■ **TASK PROMPT**
All lines below between the line with "Phenylalanine 103 to tyrosine, with" and the line with "From there, valine", including both, must be copied exactly, and the pictures must be omitted.

■ **EXCERPTED DATA**
◆ ◆ ◆ ◆ ◆ ◆ ◆
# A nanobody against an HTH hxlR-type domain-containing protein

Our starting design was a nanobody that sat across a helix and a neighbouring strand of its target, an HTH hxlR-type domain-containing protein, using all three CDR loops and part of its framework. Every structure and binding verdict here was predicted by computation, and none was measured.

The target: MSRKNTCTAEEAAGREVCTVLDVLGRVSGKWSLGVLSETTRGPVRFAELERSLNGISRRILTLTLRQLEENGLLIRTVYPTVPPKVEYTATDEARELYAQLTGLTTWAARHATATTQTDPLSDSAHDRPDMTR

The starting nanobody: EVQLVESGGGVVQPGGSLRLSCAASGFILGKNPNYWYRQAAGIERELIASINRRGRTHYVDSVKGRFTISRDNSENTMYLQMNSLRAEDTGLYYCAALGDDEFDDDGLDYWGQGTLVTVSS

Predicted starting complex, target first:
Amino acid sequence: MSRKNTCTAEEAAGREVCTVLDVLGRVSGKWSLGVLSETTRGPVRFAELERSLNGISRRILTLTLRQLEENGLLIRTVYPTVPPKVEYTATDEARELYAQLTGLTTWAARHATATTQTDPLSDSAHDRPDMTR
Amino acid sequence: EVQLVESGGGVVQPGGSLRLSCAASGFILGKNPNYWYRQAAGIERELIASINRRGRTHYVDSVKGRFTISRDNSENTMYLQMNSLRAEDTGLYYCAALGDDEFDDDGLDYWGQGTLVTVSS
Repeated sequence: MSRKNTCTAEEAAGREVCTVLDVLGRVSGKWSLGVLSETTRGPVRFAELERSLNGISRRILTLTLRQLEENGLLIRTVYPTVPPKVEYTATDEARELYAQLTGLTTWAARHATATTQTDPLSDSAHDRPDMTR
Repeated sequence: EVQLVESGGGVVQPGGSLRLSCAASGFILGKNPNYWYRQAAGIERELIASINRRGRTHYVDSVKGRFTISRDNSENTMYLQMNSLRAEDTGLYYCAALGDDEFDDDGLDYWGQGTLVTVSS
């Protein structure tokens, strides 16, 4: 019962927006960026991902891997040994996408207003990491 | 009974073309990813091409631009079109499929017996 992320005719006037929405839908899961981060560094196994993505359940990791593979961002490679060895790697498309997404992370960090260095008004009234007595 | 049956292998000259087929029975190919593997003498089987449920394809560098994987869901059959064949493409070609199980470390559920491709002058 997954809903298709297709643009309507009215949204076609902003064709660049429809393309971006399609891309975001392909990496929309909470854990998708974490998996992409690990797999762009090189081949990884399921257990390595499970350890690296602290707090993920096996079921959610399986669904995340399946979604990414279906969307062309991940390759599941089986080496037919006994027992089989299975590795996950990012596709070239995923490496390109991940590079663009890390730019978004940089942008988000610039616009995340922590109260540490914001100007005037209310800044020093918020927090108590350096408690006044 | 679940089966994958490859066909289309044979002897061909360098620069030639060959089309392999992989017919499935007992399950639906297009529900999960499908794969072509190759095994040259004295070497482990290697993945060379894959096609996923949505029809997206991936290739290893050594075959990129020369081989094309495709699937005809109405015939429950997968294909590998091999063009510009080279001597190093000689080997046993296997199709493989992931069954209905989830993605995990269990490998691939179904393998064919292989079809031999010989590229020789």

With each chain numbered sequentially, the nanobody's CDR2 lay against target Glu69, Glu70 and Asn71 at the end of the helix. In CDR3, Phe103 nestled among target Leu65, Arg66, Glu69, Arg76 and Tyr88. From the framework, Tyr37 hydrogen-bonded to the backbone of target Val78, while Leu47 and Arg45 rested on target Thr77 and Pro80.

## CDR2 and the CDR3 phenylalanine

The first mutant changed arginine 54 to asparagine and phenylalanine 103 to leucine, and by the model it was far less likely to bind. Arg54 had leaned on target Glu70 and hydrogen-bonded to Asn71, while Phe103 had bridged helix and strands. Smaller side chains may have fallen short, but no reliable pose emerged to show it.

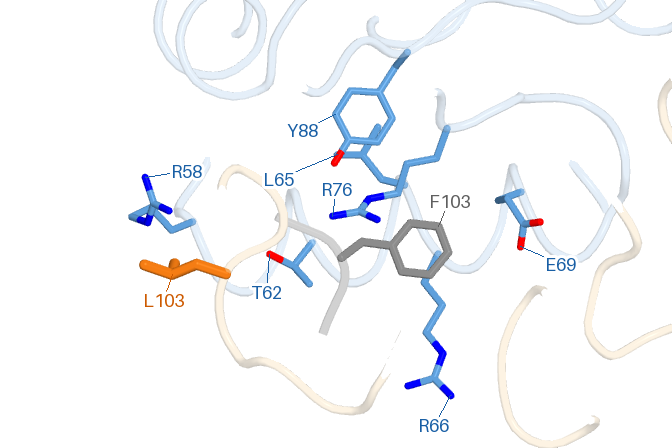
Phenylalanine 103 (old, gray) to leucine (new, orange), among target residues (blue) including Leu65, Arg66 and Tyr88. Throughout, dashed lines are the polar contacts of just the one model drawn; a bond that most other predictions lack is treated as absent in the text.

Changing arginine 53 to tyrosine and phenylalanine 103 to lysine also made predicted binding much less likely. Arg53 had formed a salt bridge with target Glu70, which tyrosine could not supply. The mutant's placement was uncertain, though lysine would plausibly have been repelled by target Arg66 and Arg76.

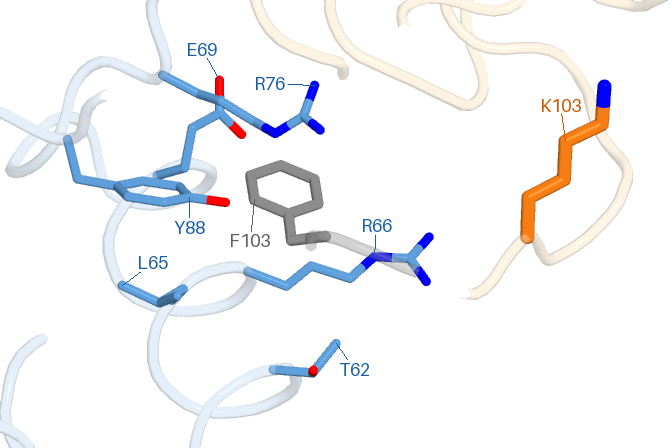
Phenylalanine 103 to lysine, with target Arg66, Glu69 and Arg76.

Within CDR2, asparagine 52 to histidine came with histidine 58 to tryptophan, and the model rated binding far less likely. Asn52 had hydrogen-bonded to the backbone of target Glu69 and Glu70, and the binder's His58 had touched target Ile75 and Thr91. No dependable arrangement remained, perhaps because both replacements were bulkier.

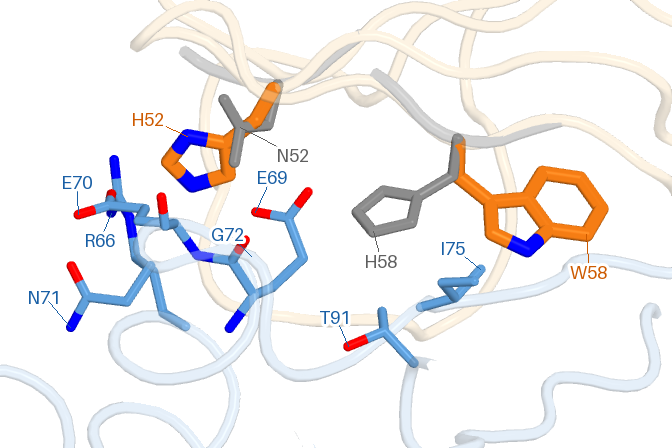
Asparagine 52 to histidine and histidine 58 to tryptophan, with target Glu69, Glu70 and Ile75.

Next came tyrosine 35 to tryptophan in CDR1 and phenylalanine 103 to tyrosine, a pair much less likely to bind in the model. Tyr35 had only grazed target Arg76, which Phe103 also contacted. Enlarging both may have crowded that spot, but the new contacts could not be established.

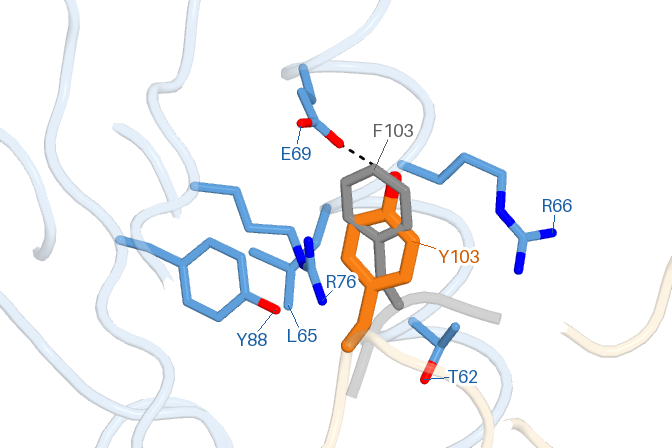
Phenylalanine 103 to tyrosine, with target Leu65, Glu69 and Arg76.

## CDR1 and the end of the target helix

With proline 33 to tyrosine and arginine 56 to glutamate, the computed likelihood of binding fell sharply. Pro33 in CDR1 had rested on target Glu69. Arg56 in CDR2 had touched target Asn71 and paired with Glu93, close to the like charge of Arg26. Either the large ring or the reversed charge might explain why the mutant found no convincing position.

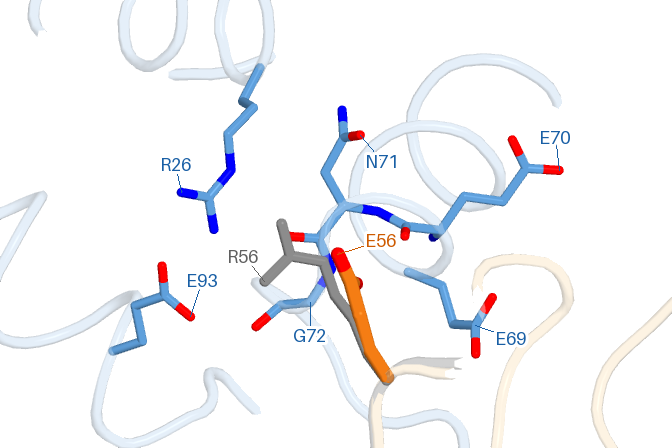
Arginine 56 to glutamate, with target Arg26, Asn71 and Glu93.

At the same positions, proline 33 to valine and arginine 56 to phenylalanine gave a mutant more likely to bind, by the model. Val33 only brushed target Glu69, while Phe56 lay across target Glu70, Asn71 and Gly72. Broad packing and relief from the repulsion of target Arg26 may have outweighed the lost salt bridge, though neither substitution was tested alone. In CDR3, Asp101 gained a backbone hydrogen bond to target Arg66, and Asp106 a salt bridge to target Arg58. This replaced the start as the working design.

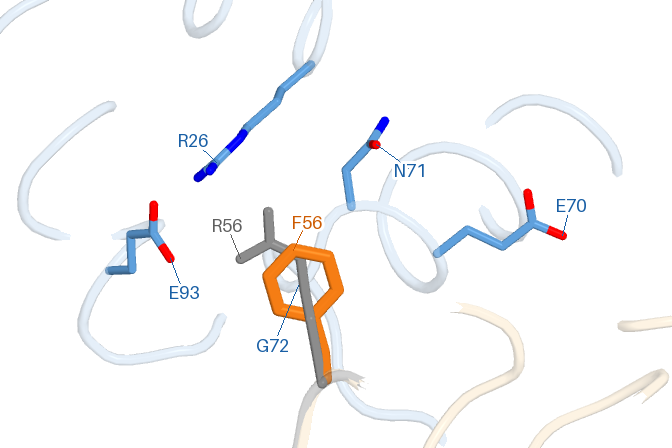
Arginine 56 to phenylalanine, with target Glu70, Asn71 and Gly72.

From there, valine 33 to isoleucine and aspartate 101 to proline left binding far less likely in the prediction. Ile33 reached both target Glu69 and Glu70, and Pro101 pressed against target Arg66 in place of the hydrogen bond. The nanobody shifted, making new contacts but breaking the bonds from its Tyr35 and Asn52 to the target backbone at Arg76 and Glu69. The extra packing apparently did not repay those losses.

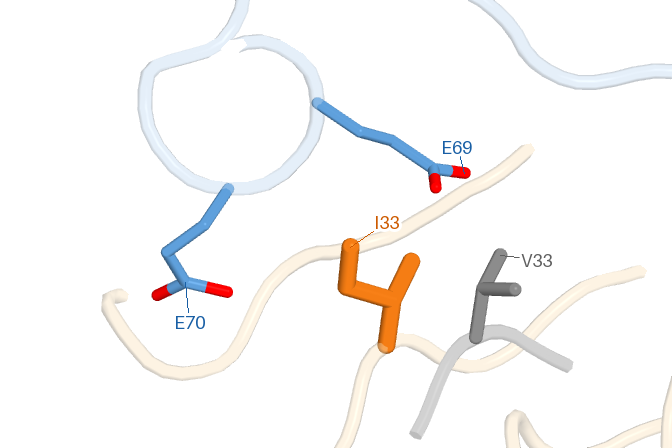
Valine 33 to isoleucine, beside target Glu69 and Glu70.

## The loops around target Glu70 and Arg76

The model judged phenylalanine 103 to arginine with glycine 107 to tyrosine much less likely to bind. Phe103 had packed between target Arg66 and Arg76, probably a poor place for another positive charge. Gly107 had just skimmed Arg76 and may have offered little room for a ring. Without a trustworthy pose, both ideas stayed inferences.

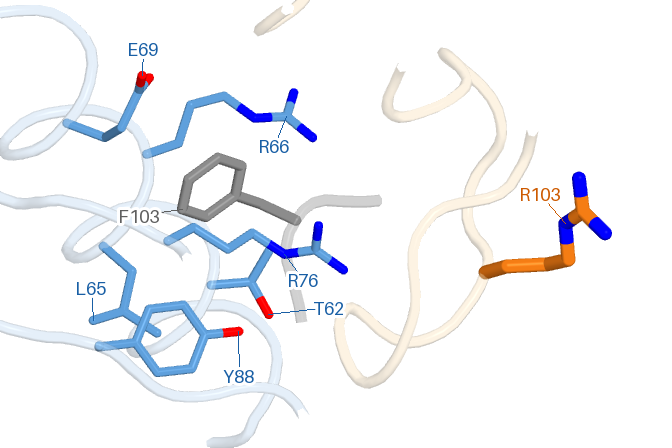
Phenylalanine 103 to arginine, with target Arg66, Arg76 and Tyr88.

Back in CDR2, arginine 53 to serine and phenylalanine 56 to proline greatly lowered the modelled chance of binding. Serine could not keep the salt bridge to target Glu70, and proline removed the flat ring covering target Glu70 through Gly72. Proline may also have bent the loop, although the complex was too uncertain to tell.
◆ ◆ ◆ ◆ ◆ ◆ ◆
■ **SOLUTION**
Phenylalanine 103 to tyrosine, with target Leu65, Glu69 and Arg76.

## CDR1 and the end of the target helix

With proline 33 to tyrosine and arginine 56 to glutamate, the computed likelihood of binding fell sharply. Pro33 in CDR1 had rested on target Glu69. Arg56 in CDR2 had touched target Asn71 and paired with Glu93, close to the like charge of Arg26. Either the large ring or the reversed charge might explain why the mutant found no convincing position.

Arginine 56 to glutamate, with target Arg26, Asn71 and Glu93.

At the same positions, proline 33 to valine and arginine 56 to phenylalanine gave a mutant more likely to bind, by the model. Val33 only brushed target Glu69, while Phe56 lay across target Glu70, Asn71 and Gly72. Broad packing and relief from the repulsion of target Arg26 may have outweighed the lost salt bridge, though neither substitution was tested alone. In CDR3, Asp101 gained a backbone hydrogen bond to target Arg66, and Asp106 a salt bridge to target Arg58. This replaced the start as the working design.

Arginine 56 to phenylalanine, with target Glu70, Asn71 and Gly72.

From there, valine 33 to isoleucine and aspartate 101 to proline left binding far less likely in the prediction. Ile33 reached both target Glu69 and Glu70, and Pro101 pressed against target Arg66 in place of the hydrogen bond. The nanobody shifted, making new contacts but breaking the bonds from its Tyr35 and Asn52 to the target backbone at Arg76 and Glu69. The extra packing apparently did not repay those losses.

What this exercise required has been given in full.